Chris Lu, who served as White House Cabinet Secretary under former President Obama, acknowledged that he thought the legislation “needs to be reexamined.”
But many figures in the tech world argue that revoking or altering Section 230 would fundamentally change the whole internet. And Lu argued that the most pressing issue was how existing rules, drawn up by the companies themselves to govern content, are applied.
He alluded not just to Trump’s tweets about Minneapolis and about voting by mail but also Trump’s untrue insinuation that MSNBC host Joe Scarborough had been involved in the death of a staffer back in 2001, when Scarborough was a Republican congressman.
The woman, 28-year-old Lori Klausutis, died as the result of an undiagnosed heart condition on a day when Scarborough was hundreds of miles away.

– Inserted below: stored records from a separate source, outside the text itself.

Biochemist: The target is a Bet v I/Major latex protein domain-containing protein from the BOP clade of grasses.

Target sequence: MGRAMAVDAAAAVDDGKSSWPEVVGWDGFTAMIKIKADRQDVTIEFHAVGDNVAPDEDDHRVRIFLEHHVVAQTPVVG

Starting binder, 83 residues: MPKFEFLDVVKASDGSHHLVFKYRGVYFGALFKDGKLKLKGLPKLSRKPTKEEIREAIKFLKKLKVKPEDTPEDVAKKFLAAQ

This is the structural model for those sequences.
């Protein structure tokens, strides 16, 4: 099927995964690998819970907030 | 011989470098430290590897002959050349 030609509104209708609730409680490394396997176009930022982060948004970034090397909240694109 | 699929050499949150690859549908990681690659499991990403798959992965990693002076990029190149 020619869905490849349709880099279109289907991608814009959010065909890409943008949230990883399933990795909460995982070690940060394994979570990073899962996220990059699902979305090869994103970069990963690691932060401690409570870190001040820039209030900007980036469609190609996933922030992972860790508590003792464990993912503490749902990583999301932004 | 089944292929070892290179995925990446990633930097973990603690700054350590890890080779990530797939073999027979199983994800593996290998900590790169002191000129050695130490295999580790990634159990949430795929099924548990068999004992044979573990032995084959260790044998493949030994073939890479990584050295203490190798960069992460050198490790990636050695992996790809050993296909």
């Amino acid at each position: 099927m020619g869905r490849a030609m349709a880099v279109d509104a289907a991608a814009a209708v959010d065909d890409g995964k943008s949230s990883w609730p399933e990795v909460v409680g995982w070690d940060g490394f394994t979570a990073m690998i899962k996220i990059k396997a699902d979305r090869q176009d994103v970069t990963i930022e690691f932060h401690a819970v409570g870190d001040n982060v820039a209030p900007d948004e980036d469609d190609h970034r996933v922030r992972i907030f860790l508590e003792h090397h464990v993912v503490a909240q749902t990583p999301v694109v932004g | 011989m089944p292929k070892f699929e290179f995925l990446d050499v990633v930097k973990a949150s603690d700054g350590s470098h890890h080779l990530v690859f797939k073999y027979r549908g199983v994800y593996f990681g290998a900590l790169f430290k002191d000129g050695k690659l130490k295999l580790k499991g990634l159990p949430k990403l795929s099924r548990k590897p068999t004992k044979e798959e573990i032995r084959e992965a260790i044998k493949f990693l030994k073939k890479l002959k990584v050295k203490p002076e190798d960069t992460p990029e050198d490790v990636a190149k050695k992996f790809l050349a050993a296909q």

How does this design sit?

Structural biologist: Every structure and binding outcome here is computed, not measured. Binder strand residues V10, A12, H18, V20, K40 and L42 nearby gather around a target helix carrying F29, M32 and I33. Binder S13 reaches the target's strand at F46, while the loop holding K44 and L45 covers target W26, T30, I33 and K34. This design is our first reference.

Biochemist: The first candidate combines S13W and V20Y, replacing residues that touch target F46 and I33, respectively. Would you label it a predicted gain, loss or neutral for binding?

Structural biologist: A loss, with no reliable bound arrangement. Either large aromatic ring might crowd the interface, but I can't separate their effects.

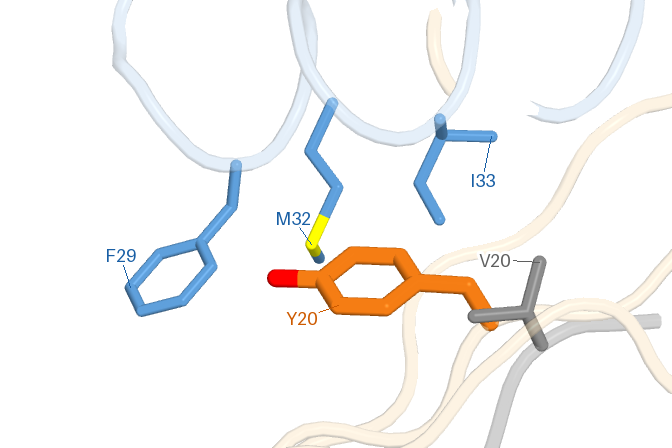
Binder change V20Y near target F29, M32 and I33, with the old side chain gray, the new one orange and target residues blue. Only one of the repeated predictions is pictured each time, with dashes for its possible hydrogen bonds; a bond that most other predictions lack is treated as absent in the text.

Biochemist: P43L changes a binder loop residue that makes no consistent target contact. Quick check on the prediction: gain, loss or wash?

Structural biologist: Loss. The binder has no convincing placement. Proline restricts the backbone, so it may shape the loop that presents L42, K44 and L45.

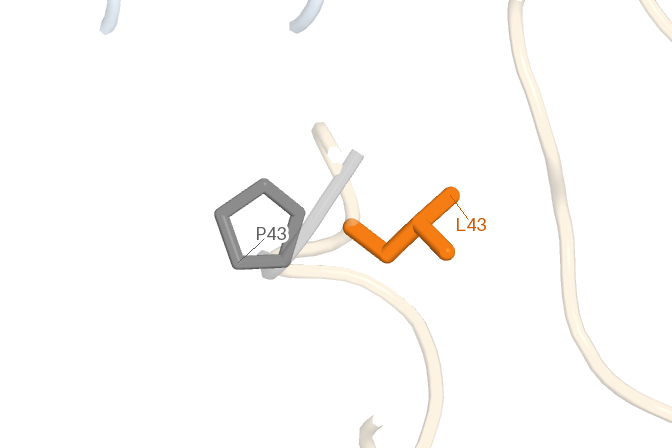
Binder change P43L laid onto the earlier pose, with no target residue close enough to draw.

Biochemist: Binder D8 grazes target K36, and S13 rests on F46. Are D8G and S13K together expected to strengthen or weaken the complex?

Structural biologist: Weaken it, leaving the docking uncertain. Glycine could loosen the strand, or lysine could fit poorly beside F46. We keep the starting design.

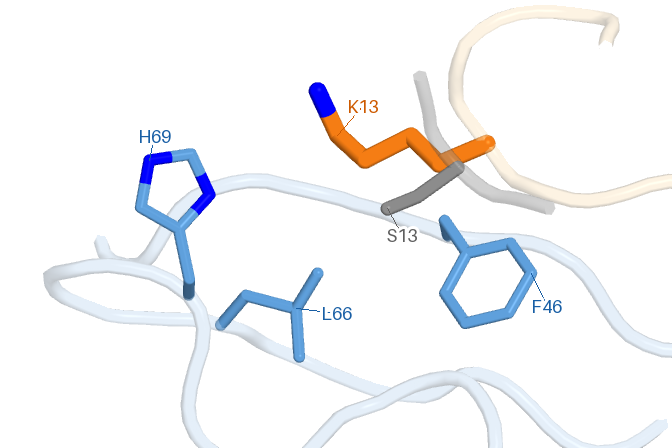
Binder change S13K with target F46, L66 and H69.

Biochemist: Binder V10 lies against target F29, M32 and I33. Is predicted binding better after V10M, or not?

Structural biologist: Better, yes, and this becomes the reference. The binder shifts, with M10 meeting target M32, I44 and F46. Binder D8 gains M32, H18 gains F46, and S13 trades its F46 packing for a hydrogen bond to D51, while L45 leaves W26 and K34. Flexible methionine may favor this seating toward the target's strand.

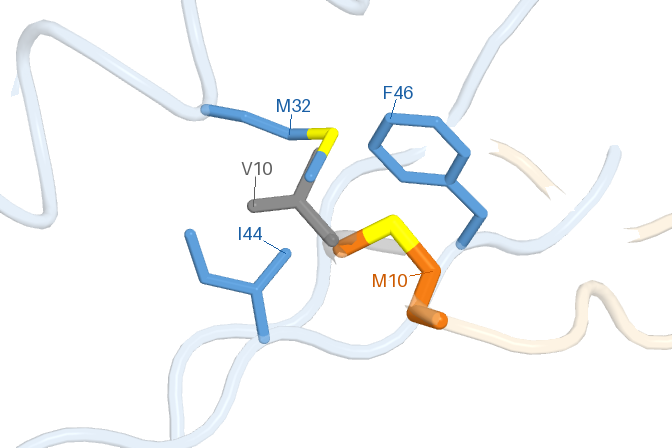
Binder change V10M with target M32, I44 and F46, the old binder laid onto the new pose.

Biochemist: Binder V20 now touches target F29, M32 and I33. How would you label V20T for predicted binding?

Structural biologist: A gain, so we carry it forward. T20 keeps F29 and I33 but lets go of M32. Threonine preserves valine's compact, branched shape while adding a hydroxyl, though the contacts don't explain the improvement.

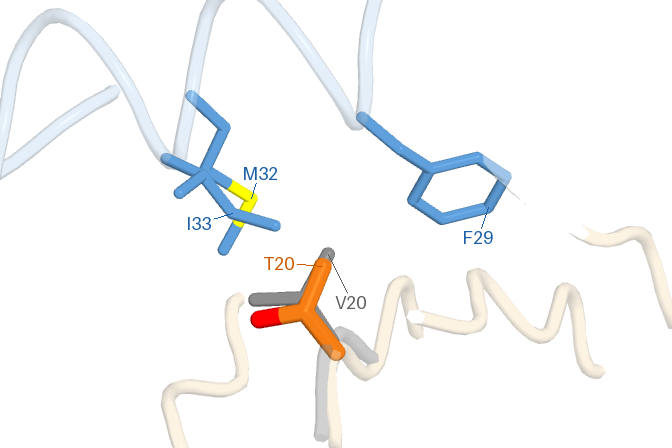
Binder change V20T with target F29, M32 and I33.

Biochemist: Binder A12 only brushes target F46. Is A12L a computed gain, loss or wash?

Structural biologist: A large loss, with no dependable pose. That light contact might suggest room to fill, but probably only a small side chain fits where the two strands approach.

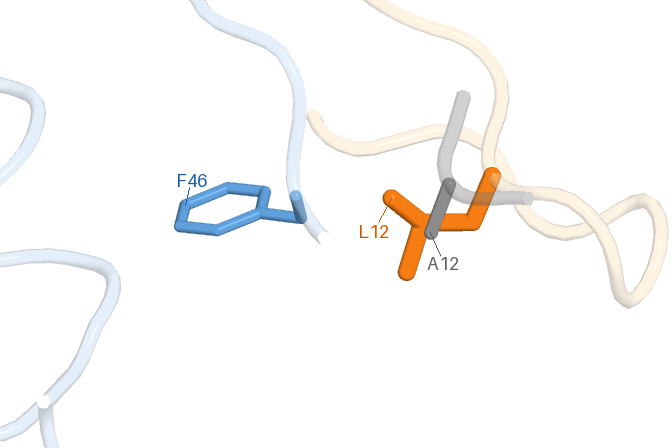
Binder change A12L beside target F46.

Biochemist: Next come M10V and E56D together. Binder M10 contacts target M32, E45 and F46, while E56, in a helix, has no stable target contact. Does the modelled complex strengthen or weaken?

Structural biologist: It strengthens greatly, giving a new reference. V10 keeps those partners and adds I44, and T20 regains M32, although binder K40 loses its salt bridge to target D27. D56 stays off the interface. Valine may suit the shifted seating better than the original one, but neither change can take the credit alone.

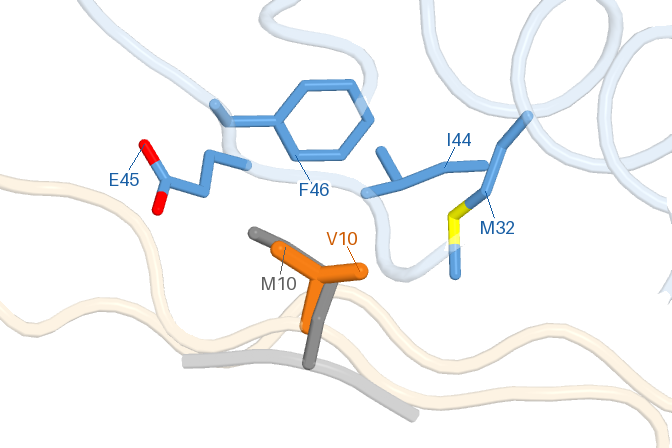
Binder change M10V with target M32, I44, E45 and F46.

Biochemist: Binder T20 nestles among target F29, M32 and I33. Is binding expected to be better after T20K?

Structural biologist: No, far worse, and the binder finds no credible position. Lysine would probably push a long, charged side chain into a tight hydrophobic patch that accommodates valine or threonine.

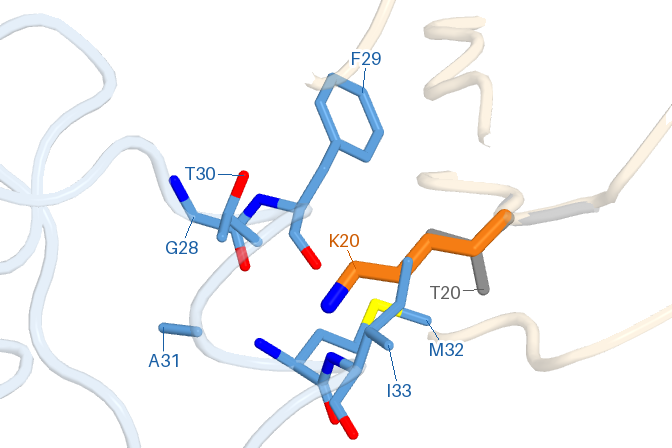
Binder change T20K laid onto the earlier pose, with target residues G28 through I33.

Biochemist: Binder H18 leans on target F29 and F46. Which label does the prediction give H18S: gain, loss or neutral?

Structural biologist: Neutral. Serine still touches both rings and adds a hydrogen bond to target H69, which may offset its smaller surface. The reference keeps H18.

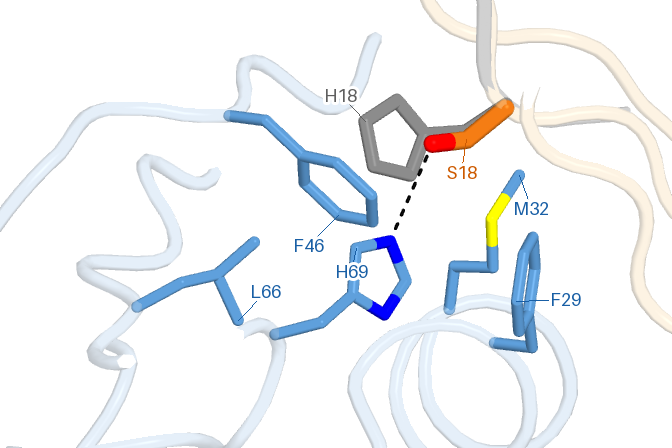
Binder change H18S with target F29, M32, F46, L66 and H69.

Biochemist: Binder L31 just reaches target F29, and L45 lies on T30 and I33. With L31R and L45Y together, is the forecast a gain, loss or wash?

Klausutis’s widower has appealed to Twitter CEO Jack Dorsey to delete Trump’s tweets on the matter, but that has not happened.
“Twitter has the right to police things or not police things, but there seems to be an inconsistency,” Lu said. “If you or I had gone on there and charged someone with murder or incited violence, we would have got kicked off Twitter a long time ago.”
In October 2019, Sen. Kamala Harris (D-Calif.) called for Twitter to suspend Trump’s account. Her push gained no real traction, even though she was running for the Democratic presidential nomination at the time.
There is new outrage on the left about Trump’s tweet about shooting and looters.
Sen. Elizabeth Warren (D-Mass.), who also ran for the 2020 Democratic nomination, on Friday accused the president of “calling for violence against Black Americans,” and added “his advocacy of illegal, state-sponsored killing is horrific.”
In one sign that Trump’s tweet had sparked outrage beyond the usual bounds, it also drew condemnation from pop singer Taylor Swift, who has avoided political statements for most of her career.
Swift tweeted that Trump had been “stoking the fires of white supremacy and racism your entire presidency,” accused him of “threatening violence” and pledged “we will vote you out in November.”
Swift is one of the small proportion of Twitter users who has more followers than Trump — 86.2 million for Swift to 80.6 million for Trump, as of Friday evening.
But there is, as usual, little sign that the president or his allies are backing down.
Trump’s 2020 campaign manager Brad Parscale on Friday afternoon released a statement complaining about “the media’s relentless twisting of President Trump’s words” in relation to Minneapolis.
“Twitter also played a role by mislabeling the President’s tweet and fueling the misinformation,” Parscale asserted.
The Memo is a reported column by Niall Stanage, primarily focused on Donald Trump’s presidency.